| WASHINGTON
(Reuters) - Rickets, a disease associated with the factory
sweatshops and dark, polluted skies of the Industrial Age,
could be making a comeback among some groups of Americans,
researchers said on Friday.
A
team at the University of North Carolina said they had
noted a marked increase in the number of rickets cases,
especially among African-American infants.
They
believe mothers are not getting enough vitamin D during
pregnancy -- both because of a lack of sunlight and because
they are not getting fortified foods -- and setting their
babies up for deficiencies.
``We
reported 30 cases of rickets in the last six years or
so,'' Dr. Ali Calikoglu, assistant professor of pediatrics,
said in a telephone interview.
``Almost
half of them were in the last year, 1998-1999. That suggested
to us that there may be an increase. Interestingly enough,
all of the cases were infants of African-American mothers
and all of them had been breast-feeding exclusively in
the first six months of life.''
Rickets
is caused by a lack of vitamin D, which the body produces
naturally when bare skin is exposed to sunlight.
It
causes a loss of calcium in the bones, which in turn leads
to the characteristic bowed legs, enlarged wrists and
other deformities of rickets, as well as a failure to
thrive.
``Other,
more serious, consequences of rickets would be seizures
due to low serum calcium levels,'' Calikoglu said.
He
said the condition was usually easily treated with supplements.
``If
you treat them appropriately, most of the bone deformities
would improve,'' Calikoglu said. ``But if the diagnosis
is made late, and treatment is not appropriate, some of
the deformities might need surgical correction.''
Prevention,
he said, was simple.
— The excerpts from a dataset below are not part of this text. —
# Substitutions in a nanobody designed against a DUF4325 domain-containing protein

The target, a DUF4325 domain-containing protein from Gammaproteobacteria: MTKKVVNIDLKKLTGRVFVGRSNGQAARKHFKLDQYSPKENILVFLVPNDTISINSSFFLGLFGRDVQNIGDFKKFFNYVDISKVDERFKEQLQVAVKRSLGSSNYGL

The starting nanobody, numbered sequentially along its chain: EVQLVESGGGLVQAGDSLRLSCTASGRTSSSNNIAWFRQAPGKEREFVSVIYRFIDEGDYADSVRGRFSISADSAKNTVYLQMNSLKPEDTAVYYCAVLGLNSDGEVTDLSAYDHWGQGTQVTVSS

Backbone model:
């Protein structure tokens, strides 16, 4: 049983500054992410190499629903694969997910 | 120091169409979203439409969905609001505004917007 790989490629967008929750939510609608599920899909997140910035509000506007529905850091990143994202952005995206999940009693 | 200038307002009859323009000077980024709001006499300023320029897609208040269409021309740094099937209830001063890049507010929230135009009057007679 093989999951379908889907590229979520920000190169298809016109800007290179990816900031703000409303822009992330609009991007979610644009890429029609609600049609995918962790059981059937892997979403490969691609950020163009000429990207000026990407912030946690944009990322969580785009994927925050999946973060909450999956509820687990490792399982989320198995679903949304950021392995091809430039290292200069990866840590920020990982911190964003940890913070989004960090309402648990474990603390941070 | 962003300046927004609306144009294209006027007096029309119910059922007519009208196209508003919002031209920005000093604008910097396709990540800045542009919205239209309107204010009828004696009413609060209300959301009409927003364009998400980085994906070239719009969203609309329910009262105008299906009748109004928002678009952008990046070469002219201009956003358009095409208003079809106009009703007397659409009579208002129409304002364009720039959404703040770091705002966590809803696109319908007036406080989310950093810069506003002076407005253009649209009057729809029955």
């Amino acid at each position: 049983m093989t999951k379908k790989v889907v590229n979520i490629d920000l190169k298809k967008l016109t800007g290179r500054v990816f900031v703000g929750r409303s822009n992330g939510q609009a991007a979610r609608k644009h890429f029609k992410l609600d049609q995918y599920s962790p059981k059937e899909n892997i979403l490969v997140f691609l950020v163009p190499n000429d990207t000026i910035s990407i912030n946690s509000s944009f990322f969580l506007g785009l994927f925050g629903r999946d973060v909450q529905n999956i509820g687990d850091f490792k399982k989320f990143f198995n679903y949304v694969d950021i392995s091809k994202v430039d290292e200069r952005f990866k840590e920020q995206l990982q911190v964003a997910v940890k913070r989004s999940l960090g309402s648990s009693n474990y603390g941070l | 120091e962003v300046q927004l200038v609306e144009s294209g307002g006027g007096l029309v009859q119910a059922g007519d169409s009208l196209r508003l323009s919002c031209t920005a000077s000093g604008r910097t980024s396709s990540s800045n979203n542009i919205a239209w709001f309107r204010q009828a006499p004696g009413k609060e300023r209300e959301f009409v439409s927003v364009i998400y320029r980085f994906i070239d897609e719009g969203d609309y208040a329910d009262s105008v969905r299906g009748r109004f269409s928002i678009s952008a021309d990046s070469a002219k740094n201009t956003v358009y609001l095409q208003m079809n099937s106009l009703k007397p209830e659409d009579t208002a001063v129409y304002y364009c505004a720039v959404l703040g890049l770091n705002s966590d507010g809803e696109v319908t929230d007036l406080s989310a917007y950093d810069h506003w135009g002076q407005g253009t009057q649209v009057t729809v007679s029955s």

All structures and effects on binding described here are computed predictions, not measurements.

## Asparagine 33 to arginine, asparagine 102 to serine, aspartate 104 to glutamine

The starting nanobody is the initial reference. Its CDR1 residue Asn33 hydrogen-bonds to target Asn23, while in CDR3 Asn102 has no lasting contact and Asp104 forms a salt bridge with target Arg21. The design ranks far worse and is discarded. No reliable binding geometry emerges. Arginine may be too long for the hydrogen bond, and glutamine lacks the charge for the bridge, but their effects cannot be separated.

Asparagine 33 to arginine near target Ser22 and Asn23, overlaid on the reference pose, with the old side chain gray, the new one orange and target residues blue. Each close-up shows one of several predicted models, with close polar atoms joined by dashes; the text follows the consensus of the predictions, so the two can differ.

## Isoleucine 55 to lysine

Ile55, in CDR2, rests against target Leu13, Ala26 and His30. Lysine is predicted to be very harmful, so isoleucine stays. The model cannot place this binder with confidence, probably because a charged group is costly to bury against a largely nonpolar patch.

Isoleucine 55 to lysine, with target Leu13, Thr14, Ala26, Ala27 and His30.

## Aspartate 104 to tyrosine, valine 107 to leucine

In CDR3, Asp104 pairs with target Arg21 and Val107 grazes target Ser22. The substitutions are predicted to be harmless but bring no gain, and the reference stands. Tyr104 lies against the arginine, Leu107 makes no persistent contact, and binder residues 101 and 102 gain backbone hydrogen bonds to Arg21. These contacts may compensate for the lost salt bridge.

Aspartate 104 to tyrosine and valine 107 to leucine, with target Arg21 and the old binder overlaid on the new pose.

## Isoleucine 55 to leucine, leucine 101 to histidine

Take the babies out in the sun a
little and give them supplements, which are available
as oral formulations.
Pregnant
women should take prenatal vitamins and should get a little
sun, as well. Studies suggest that just 10 minutes a day
of exposing the arms and forearms to direct sun will do
the trick for a light-skinned woman, although not at northern
latitudes in winter. Dark-skinned people may need more
but little scientific study has been done.
Dr.
Henry Kirkman, a pediatrics professor who helped lead
the study, said late 20th-century habits may put people
at risk of rickets. ``For the past million years, people
didn't spend a lot of time watching television in homes
with central heating and central air conditioning,'' he
said in a statement.
The
name rickets evokes images of Victorian-era sweatshops,
where children labored from before dawn to well past dusk.
The
lack of sunshine, combined with skies darkened by industrial
pollution, made vitamin D deficiency common in the 1800s
and early 1900s in developed countries.
``Rickets
is a 19th-century disease,'' Calikoglu said.
``Since
the 1930s in the United States, dairy products and wheat
products are fortified with vitamin D. It helped to almost
eradicate rickets in North America and most Western European
countries.''
But,
he said, it can still be a problem in some developing
countries, such as in his native Turkey. ``I have seen
many cases of rickets in Turkey, not because of a lack
of sunlight but because mothers preferred using unfortified
cow's milk. It was cheaper.''
Calikoglu
also noted that in Islamic societies where women are required
to cover up, they can become vitamin D deficient.